11. The system of claim 1, wherein the store owner is an influencer and the recommendation engine is configured to recommend products based at least in part on a social media feed of the influencer.
12. The method of claim 3, wherein the user interface presented to the customer is dynamically generated to highlight the added selection of products based on the customer's previous browsing behavior or purchase history.
13. The system of claim 1, wherein a product or service is associated with an inventory of advertisements configured to promote the product or service.
14. The system of claim 2, wherein the recommendation engine is configured to perform A/B testing on products recommended by the machine learning system.
15. The system of claim 2, wherein the characteristics of the e-commerce store include: A/B test results, past sales data, data used to identify customers, store organization, out of stock inventory, current listed inventory, store theme, or social media feed.
16. The system of claim 1, wherein the store parser is further configured to analyze inventory and sales data from other independent e-commerce stores and sources, including but not limited to, wholesale suppliers and manufacturers.
17. The system of claim 2, wherein the product browser provides a user interface that allows the store owner to simulate potential sales outcomes based on the recommended products before making a selection.
18. The method of claim 3, wherein the automatic addition of the selection of products to the e-commerce store includes optimization of the store's navigation and product categorization based on the added products and products of the current inventory which the added products are expected to cross-sell well with.

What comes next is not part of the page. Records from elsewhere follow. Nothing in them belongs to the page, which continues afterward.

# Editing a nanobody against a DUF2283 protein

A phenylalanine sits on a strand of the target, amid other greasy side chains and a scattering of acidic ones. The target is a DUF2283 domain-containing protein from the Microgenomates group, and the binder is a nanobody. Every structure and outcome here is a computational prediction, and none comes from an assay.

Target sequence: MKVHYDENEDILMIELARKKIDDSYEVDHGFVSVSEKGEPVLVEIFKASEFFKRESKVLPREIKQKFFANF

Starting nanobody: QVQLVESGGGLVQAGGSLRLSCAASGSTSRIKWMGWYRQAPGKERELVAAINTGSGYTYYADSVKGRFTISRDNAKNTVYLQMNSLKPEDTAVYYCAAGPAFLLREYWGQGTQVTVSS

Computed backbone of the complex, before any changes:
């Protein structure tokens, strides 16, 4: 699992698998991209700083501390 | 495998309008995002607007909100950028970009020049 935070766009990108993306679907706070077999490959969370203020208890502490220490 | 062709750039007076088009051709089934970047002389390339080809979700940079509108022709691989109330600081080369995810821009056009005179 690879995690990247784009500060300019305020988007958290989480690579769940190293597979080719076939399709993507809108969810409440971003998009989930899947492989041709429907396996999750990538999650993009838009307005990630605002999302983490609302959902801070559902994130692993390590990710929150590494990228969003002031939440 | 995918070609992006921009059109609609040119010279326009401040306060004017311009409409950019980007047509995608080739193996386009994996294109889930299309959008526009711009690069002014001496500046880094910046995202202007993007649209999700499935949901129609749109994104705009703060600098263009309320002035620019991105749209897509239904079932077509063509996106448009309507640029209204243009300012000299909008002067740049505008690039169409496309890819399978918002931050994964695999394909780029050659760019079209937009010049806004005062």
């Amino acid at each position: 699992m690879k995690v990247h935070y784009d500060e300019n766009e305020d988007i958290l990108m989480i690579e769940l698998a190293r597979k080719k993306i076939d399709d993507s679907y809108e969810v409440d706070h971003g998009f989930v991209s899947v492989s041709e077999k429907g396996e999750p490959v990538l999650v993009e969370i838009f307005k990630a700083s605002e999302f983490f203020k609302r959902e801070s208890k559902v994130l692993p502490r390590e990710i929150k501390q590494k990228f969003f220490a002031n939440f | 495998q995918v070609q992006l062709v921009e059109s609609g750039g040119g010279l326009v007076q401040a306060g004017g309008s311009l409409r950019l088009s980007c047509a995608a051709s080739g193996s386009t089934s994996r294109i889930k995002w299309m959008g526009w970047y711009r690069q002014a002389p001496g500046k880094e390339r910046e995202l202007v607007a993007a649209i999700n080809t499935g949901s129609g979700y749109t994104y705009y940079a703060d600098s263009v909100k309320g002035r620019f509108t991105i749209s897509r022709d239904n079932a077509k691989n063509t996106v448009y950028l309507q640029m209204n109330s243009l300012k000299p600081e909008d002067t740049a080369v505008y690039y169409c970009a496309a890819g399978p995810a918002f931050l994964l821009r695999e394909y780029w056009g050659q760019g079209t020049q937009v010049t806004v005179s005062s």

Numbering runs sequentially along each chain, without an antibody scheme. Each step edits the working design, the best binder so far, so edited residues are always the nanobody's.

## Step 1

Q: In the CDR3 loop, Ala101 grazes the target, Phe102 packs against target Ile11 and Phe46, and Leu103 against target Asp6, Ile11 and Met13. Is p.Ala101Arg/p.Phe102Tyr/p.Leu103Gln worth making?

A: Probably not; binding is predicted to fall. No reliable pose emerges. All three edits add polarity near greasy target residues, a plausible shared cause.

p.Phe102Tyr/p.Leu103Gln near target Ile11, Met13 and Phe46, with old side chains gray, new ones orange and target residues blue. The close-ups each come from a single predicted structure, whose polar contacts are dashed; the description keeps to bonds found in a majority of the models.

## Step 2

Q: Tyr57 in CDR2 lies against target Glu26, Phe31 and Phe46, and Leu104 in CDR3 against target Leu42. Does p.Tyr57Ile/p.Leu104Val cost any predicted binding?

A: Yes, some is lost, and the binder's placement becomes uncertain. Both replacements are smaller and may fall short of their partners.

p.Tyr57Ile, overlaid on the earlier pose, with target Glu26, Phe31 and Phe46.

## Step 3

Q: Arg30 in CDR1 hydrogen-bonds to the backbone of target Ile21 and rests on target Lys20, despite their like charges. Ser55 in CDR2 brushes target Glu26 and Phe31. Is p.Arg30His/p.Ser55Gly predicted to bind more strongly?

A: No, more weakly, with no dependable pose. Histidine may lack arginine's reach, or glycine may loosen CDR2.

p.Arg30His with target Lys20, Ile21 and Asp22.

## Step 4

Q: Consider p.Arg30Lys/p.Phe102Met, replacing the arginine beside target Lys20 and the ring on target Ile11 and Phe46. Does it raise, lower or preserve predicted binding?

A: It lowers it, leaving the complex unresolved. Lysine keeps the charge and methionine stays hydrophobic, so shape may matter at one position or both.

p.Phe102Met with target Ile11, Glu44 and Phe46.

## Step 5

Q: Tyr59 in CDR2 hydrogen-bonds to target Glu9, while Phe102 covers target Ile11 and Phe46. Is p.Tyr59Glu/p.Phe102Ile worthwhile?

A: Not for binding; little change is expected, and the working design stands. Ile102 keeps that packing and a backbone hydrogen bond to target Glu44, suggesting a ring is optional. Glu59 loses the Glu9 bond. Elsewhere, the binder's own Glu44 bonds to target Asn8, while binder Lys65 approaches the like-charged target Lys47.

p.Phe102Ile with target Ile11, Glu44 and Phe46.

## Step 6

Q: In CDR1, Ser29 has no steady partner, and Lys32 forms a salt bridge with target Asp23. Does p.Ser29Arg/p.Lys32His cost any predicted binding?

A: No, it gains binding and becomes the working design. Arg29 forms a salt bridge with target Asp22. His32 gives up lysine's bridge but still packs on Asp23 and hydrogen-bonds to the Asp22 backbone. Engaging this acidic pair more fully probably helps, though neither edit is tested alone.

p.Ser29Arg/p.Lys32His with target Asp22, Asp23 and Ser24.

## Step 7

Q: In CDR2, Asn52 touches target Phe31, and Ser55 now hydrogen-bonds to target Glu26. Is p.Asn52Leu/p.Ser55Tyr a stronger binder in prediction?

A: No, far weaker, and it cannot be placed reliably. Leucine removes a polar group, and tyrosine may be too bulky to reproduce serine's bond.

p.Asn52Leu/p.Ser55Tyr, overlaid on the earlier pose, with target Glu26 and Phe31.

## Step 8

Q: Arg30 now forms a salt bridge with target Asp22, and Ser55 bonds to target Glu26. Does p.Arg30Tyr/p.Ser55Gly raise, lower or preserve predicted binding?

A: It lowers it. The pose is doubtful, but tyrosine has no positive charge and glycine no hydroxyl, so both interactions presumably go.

19. The method of claim 3, wherein the generation of a data record indicating sources of the selected products or services includes tracking of inventory levels and reorder points for each product, facilitating automatic reordering from suppliers when inventory is low.
20. The method of claim 3, wherein addition of a product or service to an e-commerce store includes receiving an inventory of advertisement to promote the e-commerce store.
21. The method of claim 3, wherein the received characteristics further include characteristics of a related physical store.